Signals delivered through TCR instruct IL-12 receptor (IL-12R) expression: IL-12 and tumor necrosis factor-alpha synergize for IL-12R expression at low antigen dose.

Regulation of the IL-12 receptor (IL-12R) beta2 chain has been suggested to function as a molecular switch in determining T cell phenotype. However, because most studies have been carried out under conditions in which cell proliferation was occurring, it has been difficult to distinguish between instructive and selective mechanisms in regulating this key receptor. Here, in the course of trying to understand the mechanism for synergy between IL-12 and TNF-alpha in up-regulating IFN-gamma production, we find that when the stimulus through the TCR is too weak to induce cell proliferation, which would be needed for selection, IL-12 and TNF-alpha synergize to up-regulate not only IFN-gamma, but also the IL-12Rbeta2 chain, which triggers IFN-gamma production. Neither cytokine alone was sufficient. This observation held true both in the absence of antigen-presenting cells (APC), when the stimulus was anti-CD3 on plastic, and in the presence of APC presenting ovalbumin peptide to TCR-transgenic T cells.
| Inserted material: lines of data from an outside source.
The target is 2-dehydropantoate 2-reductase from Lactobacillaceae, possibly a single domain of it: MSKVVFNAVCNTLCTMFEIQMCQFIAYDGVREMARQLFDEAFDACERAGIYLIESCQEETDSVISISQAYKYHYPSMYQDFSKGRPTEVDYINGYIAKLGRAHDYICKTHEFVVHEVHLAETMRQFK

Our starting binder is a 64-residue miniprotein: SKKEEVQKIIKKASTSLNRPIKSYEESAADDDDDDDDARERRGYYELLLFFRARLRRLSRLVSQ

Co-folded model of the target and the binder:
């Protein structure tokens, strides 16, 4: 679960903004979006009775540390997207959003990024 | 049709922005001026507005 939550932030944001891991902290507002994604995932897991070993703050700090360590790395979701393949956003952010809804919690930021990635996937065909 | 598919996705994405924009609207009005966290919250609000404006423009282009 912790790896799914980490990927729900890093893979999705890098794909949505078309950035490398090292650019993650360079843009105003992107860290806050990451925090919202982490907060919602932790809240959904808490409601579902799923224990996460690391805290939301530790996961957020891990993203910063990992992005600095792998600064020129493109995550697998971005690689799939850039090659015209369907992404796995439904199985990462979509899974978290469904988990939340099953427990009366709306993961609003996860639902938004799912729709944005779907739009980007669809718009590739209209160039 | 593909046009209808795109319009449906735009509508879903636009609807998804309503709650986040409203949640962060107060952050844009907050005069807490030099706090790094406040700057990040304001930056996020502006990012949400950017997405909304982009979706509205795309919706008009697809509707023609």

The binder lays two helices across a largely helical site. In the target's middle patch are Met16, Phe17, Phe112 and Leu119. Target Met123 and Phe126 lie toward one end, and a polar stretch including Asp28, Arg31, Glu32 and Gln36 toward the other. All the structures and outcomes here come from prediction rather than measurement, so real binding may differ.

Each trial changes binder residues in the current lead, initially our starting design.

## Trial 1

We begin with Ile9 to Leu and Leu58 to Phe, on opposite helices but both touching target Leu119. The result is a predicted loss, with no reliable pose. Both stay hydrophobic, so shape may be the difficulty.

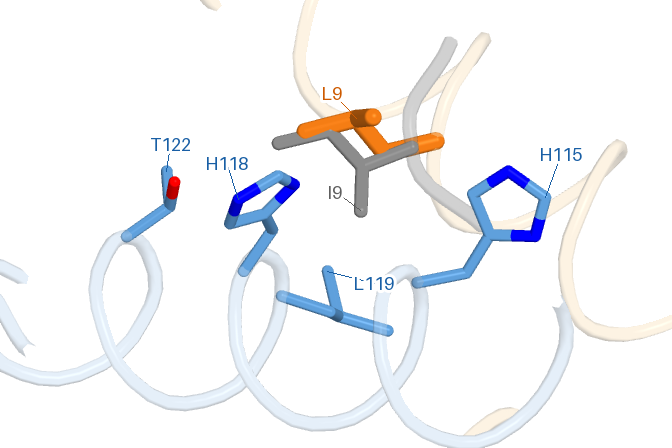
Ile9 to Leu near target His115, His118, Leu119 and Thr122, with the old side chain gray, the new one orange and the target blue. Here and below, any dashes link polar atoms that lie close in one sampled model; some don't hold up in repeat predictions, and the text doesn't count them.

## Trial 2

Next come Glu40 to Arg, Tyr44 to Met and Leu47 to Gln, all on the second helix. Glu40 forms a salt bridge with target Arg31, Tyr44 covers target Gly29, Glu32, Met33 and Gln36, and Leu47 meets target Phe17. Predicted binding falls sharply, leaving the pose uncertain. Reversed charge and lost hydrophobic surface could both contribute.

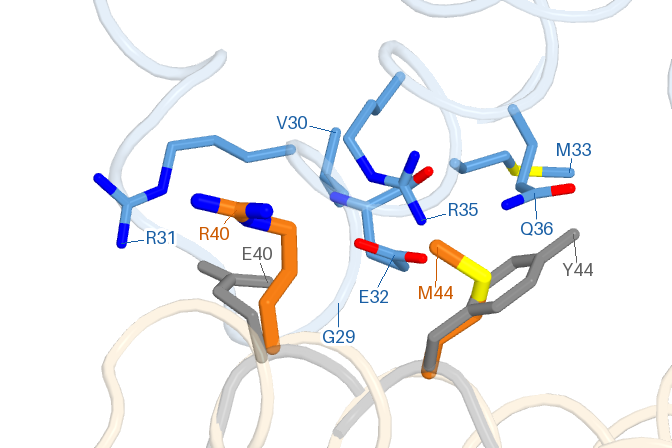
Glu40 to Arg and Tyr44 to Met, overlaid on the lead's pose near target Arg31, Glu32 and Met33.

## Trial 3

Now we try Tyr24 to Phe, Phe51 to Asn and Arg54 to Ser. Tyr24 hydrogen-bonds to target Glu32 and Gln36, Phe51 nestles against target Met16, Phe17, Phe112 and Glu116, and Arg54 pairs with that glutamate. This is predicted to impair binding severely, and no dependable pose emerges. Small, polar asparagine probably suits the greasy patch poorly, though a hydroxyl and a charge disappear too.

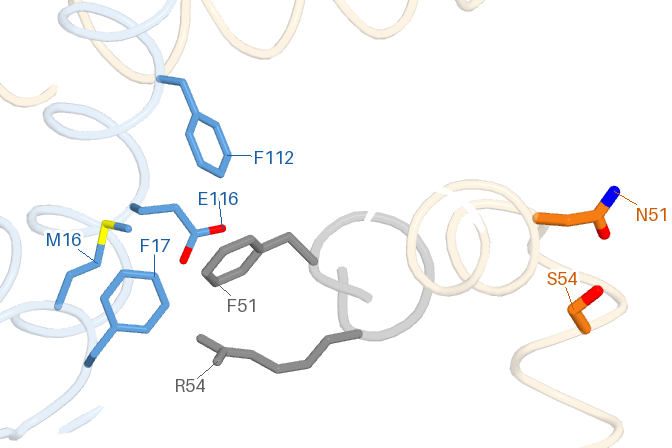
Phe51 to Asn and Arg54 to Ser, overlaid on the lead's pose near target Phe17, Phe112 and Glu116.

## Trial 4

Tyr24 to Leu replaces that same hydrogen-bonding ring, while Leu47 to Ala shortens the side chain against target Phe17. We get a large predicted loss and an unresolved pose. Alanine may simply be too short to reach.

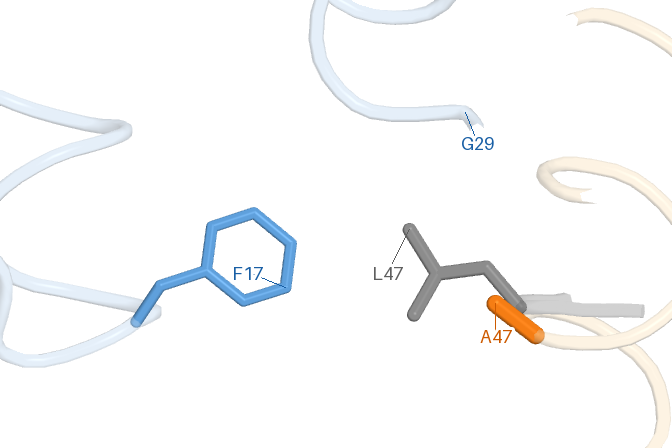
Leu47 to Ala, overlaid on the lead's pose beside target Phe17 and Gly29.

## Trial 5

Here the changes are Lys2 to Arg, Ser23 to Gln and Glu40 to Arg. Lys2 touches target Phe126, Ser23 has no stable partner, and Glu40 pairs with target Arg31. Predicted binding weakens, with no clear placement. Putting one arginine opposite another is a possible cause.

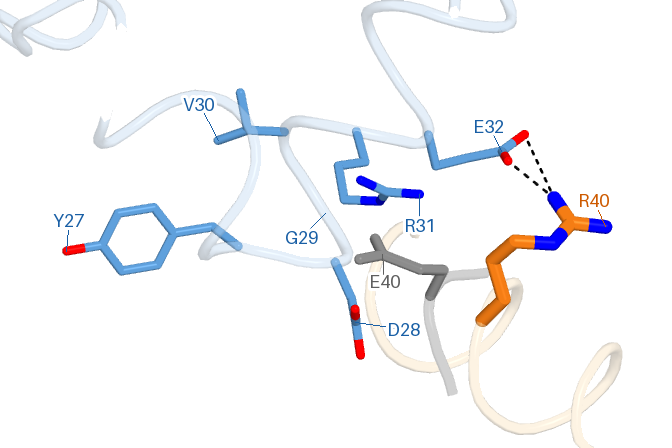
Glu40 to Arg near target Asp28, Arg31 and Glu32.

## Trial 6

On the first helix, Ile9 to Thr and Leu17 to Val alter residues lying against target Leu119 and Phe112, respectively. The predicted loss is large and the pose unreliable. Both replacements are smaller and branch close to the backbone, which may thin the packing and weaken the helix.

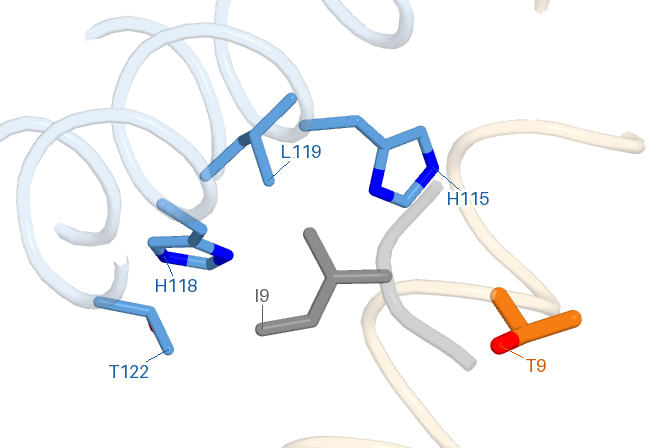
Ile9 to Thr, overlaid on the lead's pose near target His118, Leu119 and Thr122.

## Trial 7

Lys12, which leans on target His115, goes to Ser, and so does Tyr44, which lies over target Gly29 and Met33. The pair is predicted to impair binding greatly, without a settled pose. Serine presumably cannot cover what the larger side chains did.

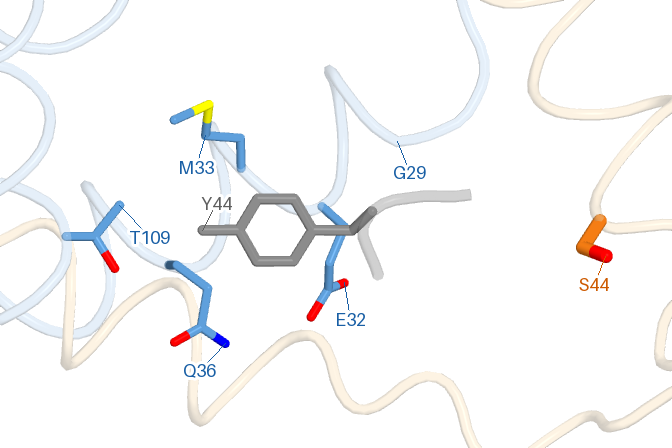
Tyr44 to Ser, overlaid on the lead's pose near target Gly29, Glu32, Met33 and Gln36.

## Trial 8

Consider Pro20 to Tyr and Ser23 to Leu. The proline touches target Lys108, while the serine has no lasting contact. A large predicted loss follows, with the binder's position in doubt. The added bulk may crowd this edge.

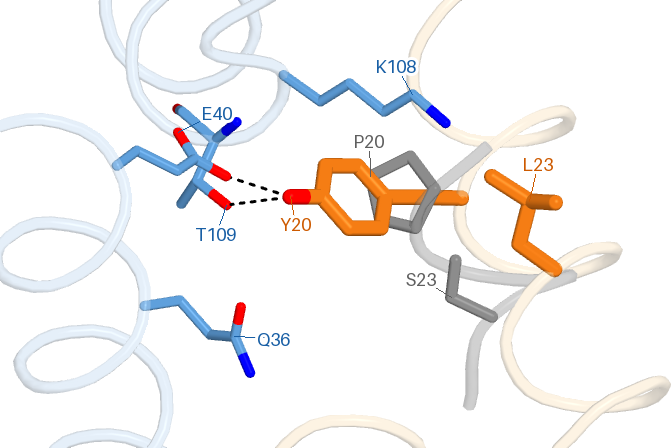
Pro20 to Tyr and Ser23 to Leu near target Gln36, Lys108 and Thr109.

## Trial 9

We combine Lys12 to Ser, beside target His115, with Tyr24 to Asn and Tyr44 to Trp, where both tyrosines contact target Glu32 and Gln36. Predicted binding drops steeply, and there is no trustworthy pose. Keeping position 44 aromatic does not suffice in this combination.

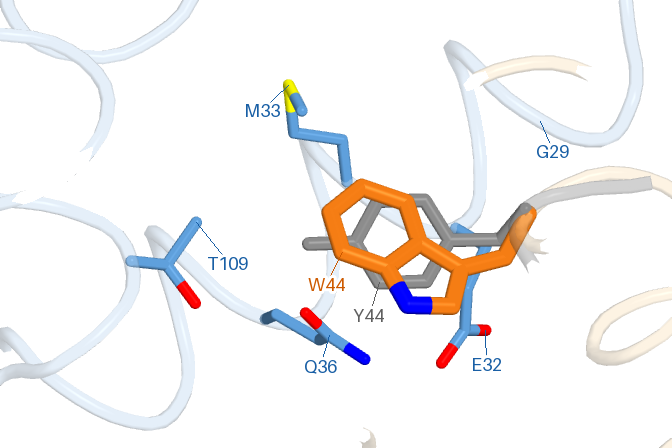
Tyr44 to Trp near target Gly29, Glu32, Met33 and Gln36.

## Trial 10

In contrast, when the TCR signal was stronger, no cytokines were necessary to up-regulate the IL-12R. Our results support the strength of signal model in instructing Th phenotype, and suggest both an instructive role and, later, through the production of IFN-gamma, a selective role, of this synergistic combination of cytokines in the preferential differentiation and expansion of Th1 cells.